# [Stored records]

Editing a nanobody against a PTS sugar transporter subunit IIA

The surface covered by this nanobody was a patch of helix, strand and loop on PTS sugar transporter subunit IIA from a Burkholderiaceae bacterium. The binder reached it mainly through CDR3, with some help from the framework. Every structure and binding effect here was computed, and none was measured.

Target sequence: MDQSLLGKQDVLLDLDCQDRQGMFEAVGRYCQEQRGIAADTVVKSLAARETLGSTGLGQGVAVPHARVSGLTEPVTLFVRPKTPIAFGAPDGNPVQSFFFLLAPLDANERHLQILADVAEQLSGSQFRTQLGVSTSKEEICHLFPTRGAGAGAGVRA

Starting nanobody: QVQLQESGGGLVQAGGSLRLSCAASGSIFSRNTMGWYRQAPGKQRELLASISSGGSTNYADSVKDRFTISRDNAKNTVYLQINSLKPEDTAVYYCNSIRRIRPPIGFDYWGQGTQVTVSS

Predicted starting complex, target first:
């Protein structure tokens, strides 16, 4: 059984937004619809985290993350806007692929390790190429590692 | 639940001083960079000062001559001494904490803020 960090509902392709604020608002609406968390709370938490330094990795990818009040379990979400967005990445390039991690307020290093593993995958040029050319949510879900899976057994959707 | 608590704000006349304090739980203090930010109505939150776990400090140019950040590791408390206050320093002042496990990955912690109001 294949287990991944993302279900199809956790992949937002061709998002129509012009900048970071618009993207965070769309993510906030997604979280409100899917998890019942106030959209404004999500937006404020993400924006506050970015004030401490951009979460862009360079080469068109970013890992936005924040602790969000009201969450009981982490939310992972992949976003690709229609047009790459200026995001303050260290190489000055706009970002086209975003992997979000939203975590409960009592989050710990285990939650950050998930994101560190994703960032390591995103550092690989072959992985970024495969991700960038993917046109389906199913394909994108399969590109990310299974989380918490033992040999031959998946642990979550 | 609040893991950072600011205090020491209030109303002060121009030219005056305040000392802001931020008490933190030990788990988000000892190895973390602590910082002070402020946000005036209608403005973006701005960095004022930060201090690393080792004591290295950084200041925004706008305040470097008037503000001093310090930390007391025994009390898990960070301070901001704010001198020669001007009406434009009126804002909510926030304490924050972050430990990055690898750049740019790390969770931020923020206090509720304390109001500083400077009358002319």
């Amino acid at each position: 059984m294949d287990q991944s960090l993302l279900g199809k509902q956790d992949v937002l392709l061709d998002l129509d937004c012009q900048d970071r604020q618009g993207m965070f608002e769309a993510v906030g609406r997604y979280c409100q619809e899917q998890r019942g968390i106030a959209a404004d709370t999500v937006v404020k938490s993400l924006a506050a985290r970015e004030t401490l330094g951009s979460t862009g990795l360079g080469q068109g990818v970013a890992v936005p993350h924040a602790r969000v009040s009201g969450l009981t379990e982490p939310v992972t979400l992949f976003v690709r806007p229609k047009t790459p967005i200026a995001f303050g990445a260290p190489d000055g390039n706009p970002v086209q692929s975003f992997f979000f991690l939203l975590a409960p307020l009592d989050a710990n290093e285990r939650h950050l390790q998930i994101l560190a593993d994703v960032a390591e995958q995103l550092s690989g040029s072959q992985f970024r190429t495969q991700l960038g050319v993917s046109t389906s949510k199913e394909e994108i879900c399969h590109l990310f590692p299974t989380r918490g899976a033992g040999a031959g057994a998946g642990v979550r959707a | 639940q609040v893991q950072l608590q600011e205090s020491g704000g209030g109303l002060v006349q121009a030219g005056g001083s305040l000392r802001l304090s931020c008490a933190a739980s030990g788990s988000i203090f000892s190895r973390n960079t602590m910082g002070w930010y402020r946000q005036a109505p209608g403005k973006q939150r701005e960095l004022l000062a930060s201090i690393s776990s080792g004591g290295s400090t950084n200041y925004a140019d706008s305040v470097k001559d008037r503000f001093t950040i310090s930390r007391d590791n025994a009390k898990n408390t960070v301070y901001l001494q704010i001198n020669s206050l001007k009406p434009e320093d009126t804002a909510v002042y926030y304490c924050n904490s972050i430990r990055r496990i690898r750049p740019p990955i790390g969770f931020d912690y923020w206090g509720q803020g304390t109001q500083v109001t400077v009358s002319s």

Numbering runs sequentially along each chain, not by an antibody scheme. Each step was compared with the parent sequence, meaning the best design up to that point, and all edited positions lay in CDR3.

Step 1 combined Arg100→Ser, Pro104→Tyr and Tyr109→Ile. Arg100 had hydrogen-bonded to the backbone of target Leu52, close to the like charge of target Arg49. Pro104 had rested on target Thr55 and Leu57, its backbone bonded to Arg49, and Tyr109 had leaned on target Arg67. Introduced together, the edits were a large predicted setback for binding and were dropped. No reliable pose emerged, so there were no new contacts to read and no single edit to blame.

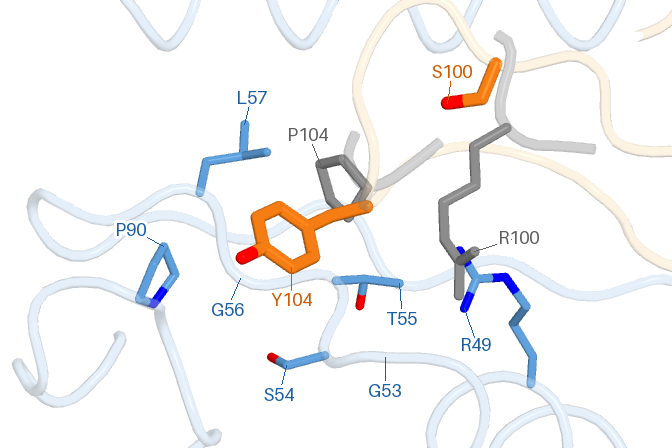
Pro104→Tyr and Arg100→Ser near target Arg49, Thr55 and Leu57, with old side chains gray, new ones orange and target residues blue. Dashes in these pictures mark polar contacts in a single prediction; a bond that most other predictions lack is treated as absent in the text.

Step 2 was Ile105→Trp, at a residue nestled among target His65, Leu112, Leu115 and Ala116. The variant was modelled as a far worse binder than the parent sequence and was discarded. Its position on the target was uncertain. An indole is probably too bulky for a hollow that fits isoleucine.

# [What you need to do]
Look over the records above, and wherever a line contains the string "sequence", copy that line.

# [Solution for this problem]
Target sequence: MDQSLLGKQDVLLDLDCQDRQGMFEAVGRYCQEQRGIAADTVVKSLAARETLGSTGLGQGVAVPHARVSGLTEPVTLFVRPKTPIAFGAPDGNPVQSFFFLLAPLDANERHLQILADVAEQLSGSQFRTQLGVSTSKEEICHLFPTRGAGAGAGVRA
Numbering runs sequentially along each chain, not by an antibody scheme. Each step was compared with the parent sequence, meaning the best design up to that point, and all edited positions lay in CDR3.
Step 2 was Ile105→Trp, at a residue nestled among target His65, Leu112, Leu115 and Ala116. The variant was modelled as a far worse binder than the parent sequence and was discarded. Its position on the target was uncertain. An indole is probably too bulky for a hollow that fits isoleucine.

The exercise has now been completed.